→ **Your task**: Would you return the lines between the one holding "## Mutant 2" and the one holding "## Mutant 4", inclusive, and only those, exactly as they stand in the listing below?

→ **Provided records**:
......

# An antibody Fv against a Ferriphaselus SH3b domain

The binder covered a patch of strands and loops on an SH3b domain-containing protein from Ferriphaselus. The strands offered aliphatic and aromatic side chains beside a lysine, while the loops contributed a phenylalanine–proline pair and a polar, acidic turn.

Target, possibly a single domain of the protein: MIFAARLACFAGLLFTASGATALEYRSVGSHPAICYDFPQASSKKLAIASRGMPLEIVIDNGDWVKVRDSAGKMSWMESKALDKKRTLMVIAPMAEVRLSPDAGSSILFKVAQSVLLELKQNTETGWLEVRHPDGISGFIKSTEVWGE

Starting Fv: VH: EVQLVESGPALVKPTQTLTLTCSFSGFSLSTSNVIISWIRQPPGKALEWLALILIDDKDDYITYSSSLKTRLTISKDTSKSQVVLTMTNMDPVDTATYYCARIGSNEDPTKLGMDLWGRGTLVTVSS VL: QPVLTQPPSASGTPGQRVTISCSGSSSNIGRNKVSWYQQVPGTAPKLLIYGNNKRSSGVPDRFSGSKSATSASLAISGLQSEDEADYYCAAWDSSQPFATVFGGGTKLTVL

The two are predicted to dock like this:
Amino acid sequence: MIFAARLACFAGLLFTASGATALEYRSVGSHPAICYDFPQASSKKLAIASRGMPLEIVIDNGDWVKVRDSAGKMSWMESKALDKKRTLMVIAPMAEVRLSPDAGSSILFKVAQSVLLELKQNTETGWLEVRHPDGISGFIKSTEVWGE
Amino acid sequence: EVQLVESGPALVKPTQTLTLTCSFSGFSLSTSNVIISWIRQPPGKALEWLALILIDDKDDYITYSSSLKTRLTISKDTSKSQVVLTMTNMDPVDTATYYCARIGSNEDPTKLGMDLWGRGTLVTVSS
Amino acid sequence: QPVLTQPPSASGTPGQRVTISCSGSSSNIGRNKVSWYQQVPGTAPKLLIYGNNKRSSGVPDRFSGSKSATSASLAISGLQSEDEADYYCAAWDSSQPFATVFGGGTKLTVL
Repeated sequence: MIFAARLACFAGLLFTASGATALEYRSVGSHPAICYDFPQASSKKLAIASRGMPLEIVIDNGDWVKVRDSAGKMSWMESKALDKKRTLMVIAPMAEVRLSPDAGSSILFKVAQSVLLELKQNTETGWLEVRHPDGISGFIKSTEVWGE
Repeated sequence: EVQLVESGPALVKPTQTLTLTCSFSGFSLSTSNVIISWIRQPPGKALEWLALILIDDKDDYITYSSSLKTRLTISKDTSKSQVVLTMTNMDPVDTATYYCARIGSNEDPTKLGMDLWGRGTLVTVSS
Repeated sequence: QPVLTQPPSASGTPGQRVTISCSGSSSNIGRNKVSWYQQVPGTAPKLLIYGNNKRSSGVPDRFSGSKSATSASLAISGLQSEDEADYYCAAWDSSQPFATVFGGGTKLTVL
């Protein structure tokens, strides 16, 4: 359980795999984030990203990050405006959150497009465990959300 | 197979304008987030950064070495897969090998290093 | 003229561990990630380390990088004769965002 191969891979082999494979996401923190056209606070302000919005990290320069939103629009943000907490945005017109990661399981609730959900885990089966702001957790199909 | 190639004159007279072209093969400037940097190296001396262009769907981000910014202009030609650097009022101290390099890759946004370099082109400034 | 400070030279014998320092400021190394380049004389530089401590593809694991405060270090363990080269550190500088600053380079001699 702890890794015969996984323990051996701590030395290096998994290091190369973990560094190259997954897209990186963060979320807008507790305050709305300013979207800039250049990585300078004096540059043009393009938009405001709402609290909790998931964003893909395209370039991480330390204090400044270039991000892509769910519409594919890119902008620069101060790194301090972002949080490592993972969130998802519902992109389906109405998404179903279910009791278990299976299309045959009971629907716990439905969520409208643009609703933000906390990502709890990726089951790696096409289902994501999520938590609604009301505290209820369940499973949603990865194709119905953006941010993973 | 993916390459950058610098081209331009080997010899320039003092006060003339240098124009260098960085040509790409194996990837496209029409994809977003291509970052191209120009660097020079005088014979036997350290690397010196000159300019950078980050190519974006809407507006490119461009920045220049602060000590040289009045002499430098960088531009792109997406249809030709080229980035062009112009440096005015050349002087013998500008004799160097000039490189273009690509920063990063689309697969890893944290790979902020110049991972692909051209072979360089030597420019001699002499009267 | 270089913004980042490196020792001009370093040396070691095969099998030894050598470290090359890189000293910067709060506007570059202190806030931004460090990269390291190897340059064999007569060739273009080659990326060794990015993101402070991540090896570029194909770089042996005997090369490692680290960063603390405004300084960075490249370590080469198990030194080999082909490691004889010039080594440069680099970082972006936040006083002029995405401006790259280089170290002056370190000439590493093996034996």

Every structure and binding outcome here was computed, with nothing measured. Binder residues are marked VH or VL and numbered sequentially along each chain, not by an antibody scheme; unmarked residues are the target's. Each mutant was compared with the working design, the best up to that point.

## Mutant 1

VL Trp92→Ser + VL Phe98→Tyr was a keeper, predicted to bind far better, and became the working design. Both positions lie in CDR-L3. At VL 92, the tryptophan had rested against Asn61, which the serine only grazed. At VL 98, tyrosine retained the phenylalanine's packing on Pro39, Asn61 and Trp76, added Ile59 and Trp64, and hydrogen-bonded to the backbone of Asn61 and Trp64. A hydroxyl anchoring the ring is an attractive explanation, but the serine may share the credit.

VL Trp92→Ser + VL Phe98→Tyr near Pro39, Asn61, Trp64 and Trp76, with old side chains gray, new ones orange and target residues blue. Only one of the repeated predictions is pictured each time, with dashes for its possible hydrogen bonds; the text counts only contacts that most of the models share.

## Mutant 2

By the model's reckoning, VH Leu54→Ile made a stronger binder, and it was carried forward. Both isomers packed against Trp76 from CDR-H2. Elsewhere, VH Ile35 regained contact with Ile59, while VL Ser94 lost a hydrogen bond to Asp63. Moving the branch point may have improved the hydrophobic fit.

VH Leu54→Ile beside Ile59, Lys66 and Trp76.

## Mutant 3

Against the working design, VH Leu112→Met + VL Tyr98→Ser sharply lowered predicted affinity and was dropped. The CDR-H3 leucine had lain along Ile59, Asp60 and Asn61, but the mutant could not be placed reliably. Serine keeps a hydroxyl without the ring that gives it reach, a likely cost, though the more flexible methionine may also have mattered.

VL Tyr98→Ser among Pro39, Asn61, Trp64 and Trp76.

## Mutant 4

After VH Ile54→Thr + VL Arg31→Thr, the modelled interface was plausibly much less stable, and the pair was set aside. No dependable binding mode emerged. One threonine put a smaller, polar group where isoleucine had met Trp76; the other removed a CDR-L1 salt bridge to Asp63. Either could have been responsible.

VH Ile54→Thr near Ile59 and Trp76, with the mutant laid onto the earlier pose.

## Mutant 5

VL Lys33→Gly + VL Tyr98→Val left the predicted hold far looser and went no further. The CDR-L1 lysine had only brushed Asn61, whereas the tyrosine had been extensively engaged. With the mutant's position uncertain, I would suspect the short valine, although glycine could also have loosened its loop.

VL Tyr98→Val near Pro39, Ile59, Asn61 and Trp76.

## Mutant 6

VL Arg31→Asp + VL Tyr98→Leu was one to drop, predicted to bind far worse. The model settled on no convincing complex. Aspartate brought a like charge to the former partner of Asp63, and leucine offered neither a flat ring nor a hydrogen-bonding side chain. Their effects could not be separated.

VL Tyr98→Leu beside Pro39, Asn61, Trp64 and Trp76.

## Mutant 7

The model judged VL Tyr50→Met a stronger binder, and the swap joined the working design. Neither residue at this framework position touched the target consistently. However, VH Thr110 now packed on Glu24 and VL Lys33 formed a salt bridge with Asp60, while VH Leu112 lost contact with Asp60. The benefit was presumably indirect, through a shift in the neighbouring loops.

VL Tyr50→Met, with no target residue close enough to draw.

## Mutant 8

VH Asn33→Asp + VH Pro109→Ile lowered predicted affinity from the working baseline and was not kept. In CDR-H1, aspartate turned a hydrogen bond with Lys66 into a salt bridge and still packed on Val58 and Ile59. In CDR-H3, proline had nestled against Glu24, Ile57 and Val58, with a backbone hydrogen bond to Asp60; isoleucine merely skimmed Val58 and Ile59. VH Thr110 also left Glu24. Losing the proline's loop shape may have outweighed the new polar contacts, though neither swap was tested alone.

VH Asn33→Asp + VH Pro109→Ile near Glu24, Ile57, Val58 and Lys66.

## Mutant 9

......

→ **Task output**:
## Mutant 2

By the model's reckoning, VH Leu54→Ile made a stronger binder, and it was carried forward. Both isomers packed against Trp76 from CDR-H2. Elsewhere, VH Ile35 regained contact with Ile59, while VL Ser94 lost a hydrogen bond to Asp63. Moving the branch point may have improved the hydrophobic fit.

VH Leu54→Ile beside Ile59, Lys66 and Trp76.

## Mutant 3

Against the working design, VH Leu112→Met + VL Tyr98→Ser sharply lowered predicted affinity and was dropped. The CDR-H3 leucine had lain along Ile59, Asp60 and Asn61, but the mutant could not be placed reliably. Serine keeps a hydroxyl without the ring that gives it reach, a likely cost, though the more flexible methionine may also have mattered.

VL Tyr98→Ser among Pro39, Asn61, Trp64 and Trp76.

## Mutant 4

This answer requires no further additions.